Until recently, he was an active member of the Halfway Vintage Club in Ballinhassig, enjoying the camaraderie of fellow enthusiasts, while generously and eagerly bequeathing some of his expertise to the next generation.
Tim’s personal collection included simple engines, compound engines, triple-expansion engines and, perhaps the highlights of the rich collection of machines he garnered over six decades were his beloved 1878 McLaren Traction and 1916 Marshall Portable engines.

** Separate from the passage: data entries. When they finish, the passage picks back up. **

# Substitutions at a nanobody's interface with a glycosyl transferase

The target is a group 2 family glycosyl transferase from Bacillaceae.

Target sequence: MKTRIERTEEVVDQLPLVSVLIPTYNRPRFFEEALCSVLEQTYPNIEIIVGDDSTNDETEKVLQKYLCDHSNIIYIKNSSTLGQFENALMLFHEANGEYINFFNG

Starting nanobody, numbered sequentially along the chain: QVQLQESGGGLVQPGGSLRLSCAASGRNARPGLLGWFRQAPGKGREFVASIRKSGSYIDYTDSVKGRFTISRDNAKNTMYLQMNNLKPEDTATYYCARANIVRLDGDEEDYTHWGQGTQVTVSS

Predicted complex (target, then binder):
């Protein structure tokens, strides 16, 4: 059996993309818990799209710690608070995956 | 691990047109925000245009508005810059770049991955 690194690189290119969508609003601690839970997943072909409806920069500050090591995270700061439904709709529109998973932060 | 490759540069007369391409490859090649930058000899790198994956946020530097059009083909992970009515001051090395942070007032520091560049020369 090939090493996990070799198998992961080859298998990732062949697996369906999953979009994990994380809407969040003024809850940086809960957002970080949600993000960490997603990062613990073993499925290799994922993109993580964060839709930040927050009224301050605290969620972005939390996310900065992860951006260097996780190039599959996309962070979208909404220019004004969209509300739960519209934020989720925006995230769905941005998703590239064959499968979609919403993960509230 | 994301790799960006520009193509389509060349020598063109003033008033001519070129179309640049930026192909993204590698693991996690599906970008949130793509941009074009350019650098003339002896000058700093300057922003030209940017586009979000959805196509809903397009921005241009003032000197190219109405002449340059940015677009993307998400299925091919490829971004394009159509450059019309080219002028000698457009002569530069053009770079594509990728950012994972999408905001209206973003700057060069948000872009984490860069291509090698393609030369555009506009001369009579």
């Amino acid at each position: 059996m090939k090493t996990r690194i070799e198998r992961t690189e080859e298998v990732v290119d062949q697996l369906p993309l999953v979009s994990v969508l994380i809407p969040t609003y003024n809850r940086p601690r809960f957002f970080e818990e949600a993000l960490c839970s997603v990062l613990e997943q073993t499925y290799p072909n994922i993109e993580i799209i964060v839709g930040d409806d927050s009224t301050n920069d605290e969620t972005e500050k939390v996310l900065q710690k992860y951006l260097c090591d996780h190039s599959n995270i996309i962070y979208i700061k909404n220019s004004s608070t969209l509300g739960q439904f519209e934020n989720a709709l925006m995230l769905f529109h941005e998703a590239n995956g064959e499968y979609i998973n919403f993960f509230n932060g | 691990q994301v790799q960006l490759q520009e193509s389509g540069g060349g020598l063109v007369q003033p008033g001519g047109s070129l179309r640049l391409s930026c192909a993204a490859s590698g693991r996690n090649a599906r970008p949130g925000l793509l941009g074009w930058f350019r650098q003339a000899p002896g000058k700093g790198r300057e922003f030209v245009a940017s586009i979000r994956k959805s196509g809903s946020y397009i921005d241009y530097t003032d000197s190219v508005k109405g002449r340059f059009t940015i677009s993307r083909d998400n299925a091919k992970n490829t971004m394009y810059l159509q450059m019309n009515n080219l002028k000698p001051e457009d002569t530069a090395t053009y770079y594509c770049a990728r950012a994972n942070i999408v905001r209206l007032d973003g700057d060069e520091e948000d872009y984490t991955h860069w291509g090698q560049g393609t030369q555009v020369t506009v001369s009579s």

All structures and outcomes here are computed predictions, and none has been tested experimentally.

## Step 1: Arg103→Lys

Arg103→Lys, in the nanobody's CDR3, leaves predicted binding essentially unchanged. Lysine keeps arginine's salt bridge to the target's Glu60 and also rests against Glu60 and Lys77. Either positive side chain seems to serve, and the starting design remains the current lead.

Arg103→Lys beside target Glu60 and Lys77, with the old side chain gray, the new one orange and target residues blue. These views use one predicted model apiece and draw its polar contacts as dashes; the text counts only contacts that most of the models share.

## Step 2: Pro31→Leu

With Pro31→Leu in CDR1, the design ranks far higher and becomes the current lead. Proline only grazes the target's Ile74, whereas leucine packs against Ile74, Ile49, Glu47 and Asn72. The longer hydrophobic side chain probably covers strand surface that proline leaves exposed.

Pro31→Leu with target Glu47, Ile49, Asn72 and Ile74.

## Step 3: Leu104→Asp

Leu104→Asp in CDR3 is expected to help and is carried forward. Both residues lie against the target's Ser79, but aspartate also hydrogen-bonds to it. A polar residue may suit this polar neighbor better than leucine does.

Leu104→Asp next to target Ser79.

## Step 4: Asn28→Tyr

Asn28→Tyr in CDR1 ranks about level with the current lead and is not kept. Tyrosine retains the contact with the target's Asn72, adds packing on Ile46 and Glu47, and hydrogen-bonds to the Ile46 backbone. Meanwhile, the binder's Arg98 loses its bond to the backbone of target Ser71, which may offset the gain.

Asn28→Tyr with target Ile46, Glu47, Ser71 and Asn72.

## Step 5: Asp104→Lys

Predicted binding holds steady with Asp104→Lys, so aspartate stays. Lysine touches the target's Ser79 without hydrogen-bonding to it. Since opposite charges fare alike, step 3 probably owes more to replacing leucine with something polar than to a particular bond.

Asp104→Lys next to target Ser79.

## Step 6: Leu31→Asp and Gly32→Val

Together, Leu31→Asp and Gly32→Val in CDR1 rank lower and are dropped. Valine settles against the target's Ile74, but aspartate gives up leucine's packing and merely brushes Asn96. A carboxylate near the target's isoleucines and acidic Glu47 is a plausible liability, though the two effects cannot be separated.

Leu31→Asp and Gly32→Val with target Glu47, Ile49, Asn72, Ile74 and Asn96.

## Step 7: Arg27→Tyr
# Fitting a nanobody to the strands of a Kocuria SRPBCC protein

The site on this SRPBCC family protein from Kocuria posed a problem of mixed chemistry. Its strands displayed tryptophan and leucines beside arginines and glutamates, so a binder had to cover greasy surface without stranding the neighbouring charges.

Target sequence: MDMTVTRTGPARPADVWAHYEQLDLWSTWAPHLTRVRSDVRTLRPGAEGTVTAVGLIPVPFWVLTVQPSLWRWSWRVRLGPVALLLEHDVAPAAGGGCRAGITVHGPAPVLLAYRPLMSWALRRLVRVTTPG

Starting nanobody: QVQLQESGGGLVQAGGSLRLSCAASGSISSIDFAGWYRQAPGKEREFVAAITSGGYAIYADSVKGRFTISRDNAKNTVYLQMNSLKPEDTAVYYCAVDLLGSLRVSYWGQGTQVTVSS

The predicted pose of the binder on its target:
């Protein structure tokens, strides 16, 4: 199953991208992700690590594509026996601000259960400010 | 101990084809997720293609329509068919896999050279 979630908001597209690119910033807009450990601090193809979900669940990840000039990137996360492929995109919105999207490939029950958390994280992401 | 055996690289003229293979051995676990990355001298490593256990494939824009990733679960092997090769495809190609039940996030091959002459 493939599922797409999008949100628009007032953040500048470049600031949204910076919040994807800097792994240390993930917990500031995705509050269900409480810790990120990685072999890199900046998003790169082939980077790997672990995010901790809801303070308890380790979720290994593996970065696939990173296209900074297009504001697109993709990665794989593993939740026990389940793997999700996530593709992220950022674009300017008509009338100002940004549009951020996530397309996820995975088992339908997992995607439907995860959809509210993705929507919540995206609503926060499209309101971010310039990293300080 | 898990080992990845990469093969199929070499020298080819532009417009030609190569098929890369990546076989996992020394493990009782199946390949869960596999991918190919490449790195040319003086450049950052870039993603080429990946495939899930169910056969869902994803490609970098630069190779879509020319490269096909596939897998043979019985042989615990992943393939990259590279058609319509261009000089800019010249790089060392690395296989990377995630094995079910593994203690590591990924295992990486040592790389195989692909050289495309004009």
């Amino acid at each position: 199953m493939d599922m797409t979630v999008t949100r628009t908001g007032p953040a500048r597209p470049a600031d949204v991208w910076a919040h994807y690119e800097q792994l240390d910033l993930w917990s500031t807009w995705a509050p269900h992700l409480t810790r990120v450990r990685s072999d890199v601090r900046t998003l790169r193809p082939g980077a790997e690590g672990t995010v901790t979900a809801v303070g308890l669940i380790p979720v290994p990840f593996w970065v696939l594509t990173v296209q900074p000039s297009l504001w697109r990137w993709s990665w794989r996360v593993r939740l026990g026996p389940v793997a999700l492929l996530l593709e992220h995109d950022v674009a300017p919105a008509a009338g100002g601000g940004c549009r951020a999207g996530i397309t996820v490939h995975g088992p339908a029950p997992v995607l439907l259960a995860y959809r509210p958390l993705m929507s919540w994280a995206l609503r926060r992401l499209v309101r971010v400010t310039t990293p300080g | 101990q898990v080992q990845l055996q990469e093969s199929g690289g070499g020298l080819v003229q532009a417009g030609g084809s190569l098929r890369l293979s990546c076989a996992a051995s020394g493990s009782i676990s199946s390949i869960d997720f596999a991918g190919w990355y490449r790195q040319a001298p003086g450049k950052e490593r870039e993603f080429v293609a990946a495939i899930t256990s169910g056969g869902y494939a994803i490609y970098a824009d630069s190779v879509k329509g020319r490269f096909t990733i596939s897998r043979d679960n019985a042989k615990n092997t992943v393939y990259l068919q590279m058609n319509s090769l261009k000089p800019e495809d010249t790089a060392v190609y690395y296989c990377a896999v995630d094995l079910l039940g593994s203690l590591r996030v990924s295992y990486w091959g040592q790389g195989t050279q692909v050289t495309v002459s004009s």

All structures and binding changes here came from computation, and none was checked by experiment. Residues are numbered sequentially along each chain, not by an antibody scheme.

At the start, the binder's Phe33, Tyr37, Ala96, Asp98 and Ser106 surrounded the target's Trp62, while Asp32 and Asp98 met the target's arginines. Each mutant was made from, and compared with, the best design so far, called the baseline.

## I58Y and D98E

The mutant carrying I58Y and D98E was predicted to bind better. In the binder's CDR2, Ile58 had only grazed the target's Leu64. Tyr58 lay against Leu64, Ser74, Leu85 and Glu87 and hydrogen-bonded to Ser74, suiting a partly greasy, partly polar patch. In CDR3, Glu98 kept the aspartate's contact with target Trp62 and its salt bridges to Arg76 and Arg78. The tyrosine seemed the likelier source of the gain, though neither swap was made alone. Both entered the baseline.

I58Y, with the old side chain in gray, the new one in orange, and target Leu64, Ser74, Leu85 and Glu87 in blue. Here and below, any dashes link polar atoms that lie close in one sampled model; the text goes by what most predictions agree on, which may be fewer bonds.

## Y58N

The sight of the white bearded Tim driving his fine McLaren traction engine was familiar to many readers. The engine was found in a farmer’s yard in Wexford and meticulously restored by Tim and his wife Mary over 25 years. The engine is an important piece of heritage, being the oldest working McLaren engine in the world, as its four-year younger sister resides in London’s Science Museum.
More recently, in 2016, Tim completed his second restoration of his portable engine for her centenary. On a personal level, Tim was quiet and unassuming individual, with wide interests from space exploration to literature and his lifelong ‘friend’ BBC Radio 4. Despite being in his 82nd year, he retained an awe of the world and his firm belief in a spirit of adventure. The word gentleman was much used in the many tributes paid his death; it was most appropriate.
Tim is survived by his wife Mary, children Siobhan and Rory and granddaughter, Amy.